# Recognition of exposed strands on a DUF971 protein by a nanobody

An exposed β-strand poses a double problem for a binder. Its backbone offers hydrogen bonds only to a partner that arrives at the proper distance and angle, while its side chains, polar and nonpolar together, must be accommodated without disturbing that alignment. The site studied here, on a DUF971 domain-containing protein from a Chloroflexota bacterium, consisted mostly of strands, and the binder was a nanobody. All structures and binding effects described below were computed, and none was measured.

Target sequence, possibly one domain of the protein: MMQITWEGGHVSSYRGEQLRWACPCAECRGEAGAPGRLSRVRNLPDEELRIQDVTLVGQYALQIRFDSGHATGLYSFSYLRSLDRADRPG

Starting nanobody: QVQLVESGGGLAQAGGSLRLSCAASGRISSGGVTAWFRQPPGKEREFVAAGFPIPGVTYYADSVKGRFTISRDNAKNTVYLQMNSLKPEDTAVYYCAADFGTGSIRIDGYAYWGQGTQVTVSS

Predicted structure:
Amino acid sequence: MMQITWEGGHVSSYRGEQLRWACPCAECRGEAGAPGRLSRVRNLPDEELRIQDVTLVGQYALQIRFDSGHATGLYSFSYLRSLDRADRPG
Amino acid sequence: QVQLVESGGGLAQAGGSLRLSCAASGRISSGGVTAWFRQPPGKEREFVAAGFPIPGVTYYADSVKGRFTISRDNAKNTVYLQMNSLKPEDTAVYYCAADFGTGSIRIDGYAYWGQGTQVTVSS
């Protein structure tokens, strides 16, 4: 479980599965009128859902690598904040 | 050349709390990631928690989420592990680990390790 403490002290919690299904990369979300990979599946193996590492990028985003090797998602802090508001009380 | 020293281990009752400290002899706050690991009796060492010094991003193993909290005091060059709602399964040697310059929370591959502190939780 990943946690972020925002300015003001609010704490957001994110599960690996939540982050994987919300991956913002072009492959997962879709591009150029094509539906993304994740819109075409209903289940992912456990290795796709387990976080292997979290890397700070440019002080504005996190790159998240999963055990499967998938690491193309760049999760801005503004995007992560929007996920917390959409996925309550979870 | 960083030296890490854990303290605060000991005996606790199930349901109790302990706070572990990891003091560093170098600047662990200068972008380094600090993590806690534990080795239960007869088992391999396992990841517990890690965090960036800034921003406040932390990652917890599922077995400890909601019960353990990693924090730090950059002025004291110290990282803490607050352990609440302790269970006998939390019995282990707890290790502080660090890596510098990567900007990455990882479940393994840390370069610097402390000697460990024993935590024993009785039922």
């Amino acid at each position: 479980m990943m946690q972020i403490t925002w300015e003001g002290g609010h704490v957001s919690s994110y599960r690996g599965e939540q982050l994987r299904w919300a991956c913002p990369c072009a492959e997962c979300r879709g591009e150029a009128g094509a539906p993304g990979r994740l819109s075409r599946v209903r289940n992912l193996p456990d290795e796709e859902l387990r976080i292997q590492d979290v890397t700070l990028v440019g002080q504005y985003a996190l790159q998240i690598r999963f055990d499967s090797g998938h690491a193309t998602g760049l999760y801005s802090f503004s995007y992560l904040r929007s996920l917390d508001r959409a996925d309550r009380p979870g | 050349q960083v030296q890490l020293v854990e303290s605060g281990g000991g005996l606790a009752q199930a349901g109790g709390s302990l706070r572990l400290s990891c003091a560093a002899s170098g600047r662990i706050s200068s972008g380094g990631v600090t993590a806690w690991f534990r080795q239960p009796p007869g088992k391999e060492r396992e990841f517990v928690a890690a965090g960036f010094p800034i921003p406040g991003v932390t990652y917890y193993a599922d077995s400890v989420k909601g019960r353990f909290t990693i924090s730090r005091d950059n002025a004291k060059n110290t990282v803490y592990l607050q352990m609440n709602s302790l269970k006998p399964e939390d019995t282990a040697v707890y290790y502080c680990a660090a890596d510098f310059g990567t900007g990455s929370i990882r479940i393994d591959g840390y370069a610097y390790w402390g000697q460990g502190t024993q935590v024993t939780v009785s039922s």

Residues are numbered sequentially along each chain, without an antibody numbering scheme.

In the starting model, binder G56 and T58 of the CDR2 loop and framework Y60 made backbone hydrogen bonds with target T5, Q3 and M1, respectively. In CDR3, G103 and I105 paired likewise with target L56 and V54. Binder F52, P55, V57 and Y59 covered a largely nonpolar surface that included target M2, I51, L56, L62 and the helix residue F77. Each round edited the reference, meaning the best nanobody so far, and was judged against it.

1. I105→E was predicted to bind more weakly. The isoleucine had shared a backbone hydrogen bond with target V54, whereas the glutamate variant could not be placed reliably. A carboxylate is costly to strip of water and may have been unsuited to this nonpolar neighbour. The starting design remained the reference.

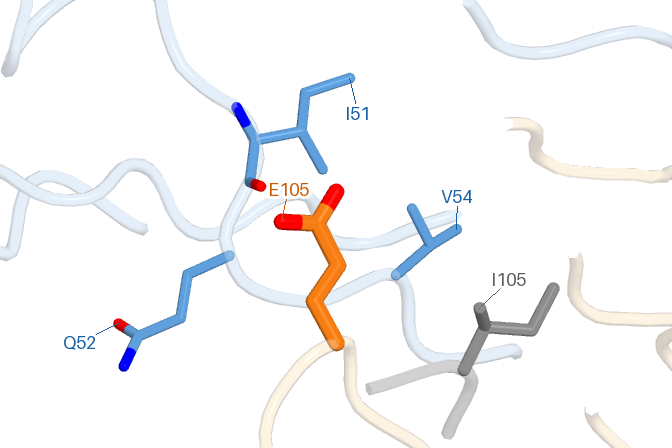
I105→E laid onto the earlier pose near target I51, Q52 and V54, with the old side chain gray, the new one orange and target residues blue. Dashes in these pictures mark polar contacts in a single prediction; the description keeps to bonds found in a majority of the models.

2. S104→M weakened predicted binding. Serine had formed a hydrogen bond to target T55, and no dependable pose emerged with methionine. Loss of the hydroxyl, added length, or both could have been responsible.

=-=-=-=-=

Copy each line of the listing that contains the string "MMQITWEGGHVSSYRGEQLRWACPCAECRGEAGAPGRLSRVRNLPDEELRIQDVTLVGQYALQIRFDSGHATGLYSFSYLRSLDRADRPG".

Target sequence, possibly one domain of the protein: MMQITWEGGHVSSYRGEQLRWACPCAECRGEAGAPGRLSRVRNLPDEELRIQDVTLVGQYALQIRFDSGHATGLYSFSYLRSLDRADRPG
Amino acid sequence: MMQITWEGGHVSSYRGEQLRWACPCAECRGEAGAPGRLSRVRNLPDEELRIQDVTLVGQYALQIRFDSGHATGLYSFSYLRSLDRADRPG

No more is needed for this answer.